My very talkative twin has started smearing her stool everywhere. She has been potty trained. But this week, she’s gone off the rails for some reason and isn’t going to the loo. Clean ups are backbreaking and tiring.

I could go on and on. My eight year son makes no sense sometimes when he talks but expects an answer because in his head, he is making total sense. “But why shouldn’t I eat the muffin?” Yet there is no muffin and I certainly never said he couldn’t eat it (nor any other thing.) And he laughs when I ask what he is trying to say or ask about.
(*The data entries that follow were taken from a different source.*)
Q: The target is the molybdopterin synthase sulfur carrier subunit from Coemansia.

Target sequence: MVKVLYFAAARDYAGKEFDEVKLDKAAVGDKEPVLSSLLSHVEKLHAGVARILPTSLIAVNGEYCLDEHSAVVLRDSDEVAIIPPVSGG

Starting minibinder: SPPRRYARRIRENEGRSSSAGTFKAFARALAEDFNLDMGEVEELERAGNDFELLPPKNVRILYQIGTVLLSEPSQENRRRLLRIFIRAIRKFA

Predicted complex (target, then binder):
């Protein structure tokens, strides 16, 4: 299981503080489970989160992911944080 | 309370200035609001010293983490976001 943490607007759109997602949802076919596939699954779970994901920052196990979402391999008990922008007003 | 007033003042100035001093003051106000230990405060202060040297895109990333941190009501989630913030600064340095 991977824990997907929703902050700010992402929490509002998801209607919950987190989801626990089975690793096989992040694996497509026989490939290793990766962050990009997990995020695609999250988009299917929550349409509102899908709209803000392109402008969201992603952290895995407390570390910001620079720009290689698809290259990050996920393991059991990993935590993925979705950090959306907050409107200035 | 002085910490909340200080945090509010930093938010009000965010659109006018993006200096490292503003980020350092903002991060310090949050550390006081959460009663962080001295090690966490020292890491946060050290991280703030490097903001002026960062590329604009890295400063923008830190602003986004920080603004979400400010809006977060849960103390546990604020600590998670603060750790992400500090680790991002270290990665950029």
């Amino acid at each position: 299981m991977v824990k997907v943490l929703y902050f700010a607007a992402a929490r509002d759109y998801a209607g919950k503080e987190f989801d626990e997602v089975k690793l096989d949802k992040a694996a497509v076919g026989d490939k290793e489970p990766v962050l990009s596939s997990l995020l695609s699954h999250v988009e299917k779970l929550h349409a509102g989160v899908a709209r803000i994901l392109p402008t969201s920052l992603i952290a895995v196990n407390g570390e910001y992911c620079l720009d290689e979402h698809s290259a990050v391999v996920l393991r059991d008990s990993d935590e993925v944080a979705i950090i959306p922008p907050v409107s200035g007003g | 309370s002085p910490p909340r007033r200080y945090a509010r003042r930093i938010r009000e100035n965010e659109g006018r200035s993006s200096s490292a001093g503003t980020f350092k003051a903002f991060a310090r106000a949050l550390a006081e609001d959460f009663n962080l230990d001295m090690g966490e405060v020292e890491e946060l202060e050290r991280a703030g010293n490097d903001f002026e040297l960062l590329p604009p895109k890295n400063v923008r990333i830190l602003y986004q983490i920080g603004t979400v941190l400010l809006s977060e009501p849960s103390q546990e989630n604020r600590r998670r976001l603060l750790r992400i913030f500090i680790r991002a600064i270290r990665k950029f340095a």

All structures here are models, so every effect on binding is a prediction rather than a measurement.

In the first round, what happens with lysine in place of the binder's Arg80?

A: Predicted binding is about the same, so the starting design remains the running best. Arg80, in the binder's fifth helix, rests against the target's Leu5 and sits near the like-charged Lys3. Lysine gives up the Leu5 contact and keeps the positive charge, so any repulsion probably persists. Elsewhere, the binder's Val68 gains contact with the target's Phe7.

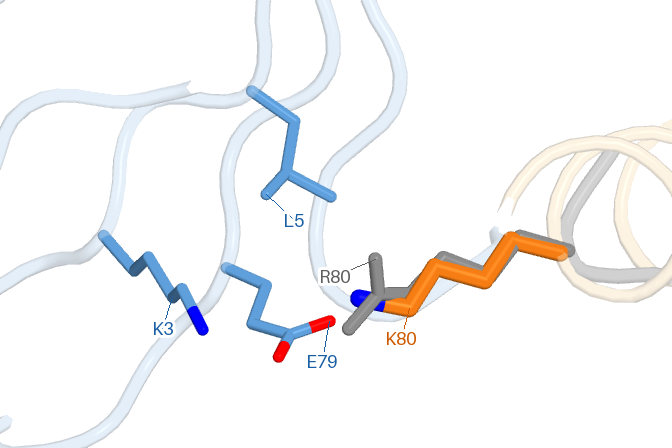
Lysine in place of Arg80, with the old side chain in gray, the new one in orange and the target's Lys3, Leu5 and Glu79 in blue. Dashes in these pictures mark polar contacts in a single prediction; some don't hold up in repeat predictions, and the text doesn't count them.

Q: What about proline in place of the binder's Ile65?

Yesterday, my not very talkative daughter hurt me. She was extremely upset but couldn’t say why. Even the words she was trying to say weren’t real words. It’s bad enough when she says ‘grapes’ then gets upset when I pull the grapes out because she actually meant to say ‘bread.’ But when it’s gibberish… “Pezel’ she will say. And she doesn’t mean pretzel. And there’s nothing specific she usually refers to with that name. So I’ll be lost. I’ll try a few of the therapeutic calming things we should try and they will fail. She will be angry. And things deteriorate. Yesterday, she threw a hard sippy cup with juice in it and it hit me. Hit my mouth. I told her, “No!” She then threw the other one, then her sister’s toothbrush then…And then herself. So I had to bend down to catch her before she cracked her head on the tiles. And my BACK!!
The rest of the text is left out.